立政殿
与东宫和两仪殿的紧张压抑不同,皇后寝宫之内,燃着安神的苏合香,灯火柔和,透着一股静谧。然而,这静谧之下,却同样暗流涌动。
长孙皇后卸去了白日繁复的钗环礼服,只穿着一袭素雅的月白常服,坐在妆台前,任由贴身宫女为她梳理着长发。
铜镜中映出的容颜,依旧端庄秀美,但眉宇间那抹挥之不去的忧色,以及眼底淡淡的倦意,却泄露了她内心的不平静。
她身后的凤榻上,李世民和衣而卧,双手枕在脑后,望着绣着龙凤呈祥的帐顶,双目无神,同样是一脸疲惫与烦躁。
方才,他从那场秘密而沉闷的小朝会回来,心中的郁结非但没有解开,反而更加沉重。
房玄龄、杜如晦老成持重,分析了诸多利弊,结论却是模糊两可,无非“战则有险,和则有辱”。
高士廉态度暧昧。魏征倒是依旧直言,但话里话外还是倾向于“暂避锋芒,徐图后计”。而长孙无忌……虽然极力主战,言辞激昂,但李世民如何听不出他话语中那强烈的自保意味?
说到底,没有一个人能拿出真正可行的、既能保住朝廷颜面又不至于玉石俱焚的办法。
“唉……”李世民忍不住长长叹了口气。
这声叹息,让正在梳头的长孙皇后手微微一颤。她从镜中看着丈夫那憔悴的面容,心中一阵刺痛。
夫妻多年,她太了解他了。他骄傲,自负,雄才大略,一生顺遂,何曾遇到过如此棘手、如此屈辱的困境?而将他逼入如此境地的,偏偏是他的亲生儿子。
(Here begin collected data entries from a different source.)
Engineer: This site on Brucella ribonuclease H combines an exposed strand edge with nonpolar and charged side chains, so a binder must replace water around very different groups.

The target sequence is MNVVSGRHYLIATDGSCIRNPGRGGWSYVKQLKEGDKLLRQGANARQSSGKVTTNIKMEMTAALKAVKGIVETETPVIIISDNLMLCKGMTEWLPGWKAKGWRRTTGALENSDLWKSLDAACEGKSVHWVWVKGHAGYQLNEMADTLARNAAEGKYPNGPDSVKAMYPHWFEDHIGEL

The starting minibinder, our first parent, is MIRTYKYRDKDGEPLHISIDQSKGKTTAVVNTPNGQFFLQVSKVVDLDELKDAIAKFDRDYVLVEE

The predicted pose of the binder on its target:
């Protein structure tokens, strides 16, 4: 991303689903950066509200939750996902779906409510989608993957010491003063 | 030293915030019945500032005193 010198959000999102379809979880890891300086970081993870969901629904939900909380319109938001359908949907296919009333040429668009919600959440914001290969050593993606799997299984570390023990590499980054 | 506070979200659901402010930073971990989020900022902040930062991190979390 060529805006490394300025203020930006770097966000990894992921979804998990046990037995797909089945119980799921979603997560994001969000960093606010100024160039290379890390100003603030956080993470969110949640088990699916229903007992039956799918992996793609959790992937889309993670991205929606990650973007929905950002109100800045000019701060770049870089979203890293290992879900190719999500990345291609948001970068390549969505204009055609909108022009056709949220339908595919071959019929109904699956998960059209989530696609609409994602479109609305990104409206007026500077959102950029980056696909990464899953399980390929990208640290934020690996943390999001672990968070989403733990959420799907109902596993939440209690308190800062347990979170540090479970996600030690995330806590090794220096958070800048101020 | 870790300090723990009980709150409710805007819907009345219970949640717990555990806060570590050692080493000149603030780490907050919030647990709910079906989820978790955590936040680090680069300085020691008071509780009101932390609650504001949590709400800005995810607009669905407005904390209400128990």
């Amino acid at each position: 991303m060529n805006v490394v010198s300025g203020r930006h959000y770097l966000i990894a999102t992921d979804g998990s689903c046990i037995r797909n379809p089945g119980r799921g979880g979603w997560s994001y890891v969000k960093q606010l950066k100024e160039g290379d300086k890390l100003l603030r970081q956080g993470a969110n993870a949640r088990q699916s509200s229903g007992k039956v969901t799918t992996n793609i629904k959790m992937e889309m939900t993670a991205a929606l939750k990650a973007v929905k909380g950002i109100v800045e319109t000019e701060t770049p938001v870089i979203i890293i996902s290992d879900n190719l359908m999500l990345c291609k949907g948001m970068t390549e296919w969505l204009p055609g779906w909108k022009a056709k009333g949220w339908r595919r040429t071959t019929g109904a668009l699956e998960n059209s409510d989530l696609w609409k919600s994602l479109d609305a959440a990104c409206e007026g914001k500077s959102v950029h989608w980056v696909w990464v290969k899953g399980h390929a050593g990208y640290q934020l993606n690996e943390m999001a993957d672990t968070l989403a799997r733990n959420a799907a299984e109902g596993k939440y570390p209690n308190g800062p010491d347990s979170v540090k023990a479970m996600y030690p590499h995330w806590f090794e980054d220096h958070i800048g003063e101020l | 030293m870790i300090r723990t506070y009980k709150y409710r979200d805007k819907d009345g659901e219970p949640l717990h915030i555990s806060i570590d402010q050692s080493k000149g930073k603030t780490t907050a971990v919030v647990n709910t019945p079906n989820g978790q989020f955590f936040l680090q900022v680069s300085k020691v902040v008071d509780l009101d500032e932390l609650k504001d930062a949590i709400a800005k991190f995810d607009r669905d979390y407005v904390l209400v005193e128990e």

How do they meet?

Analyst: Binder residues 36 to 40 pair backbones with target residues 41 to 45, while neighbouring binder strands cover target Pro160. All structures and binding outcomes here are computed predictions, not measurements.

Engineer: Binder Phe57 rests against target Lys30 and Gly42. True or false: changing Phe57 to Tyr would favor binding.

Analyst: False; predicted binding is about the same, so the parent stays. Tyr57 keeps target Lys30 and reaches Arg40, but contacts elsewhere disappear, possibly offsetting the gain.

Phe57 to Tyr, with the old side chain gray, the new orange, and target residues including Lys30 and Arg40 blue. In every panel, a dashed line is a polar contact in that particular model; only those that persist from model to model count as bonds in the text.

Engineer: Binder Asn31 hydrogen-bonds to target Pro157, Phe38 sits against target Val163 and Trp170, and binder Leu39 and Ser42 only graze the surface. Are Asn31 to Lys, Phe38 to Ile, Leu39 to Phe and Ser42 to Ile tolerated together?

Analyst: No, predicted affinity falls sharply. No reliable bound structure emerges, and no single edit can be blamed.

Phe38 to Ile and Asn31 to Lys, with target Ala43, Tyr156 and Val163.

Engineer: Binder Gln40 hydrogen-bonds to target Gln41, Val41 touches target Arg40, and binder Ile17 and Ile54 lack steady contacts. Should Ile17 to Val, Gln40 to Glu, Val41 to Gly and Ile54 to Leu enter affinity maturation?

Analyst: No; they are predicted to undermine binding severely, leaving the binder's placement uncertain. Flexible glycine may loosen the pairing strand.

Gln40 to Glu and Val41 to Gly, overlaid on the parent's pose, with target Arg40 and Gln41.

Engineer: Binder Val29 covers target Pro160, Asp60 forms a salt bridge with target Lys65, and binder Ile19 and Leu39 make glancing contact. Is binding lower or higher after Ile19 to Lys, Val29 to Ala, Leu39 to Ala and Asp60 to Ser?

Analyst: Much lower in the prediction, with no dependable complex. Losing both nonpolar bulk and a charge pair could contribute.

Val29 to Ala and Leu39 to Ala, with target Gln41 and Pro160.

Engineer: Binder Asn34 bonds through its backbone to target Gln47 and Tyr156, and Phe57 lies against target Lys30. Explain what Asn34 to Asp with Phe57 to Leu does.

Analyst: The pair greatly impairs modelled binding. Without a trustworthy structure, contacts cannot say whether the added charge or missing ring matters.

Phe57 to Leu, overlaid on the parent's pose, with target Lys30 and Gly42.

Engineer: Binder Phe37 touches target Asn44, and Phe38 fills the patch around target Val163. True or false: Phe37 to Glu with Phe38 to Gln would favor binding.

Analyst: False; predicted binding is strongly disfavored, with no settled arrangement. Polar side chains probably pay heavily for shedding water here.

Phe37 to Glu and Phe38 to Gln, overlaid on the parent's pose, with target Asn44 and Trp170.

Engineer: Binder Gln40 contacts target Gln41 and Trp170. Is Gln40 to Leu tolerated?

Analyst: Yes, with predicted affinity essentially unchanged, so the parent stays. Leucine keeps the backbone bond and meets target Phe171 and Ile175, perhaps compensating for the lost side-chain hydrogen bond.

“陛下还在为恪儿的事烦心?”长孙皇后挥手让宫女退下,起身走到凤榻边坐下,轻声问道。
李世民没有看她,只是烦躁地挥了下手:“别提那个逆子!”
“陛下,”长孙皇后叹了口气,语气带着一丝埋怨,更多的却是心疼,“你呀,就是太犟了。你们父子俩,都是一样的犟驴脾气,谁也不肯先低头。”
“是那小子不识好歹!”李世民猛地坐起身,怒气又被勾了起来,“朕已经给了他台阶,给了他天大的恩典!是他得寸进尺,狂妄悖逆!难道还要朕这个做父亲的、做皇帝的,去给他磕头认错不成?!”
看着丈夫激动的样子,长孙皇后心中更痛。她知道,丈夫并非完全不觉得自己当初有失察之处,但他身为帝王的尊严,让他绝不可能公开承认。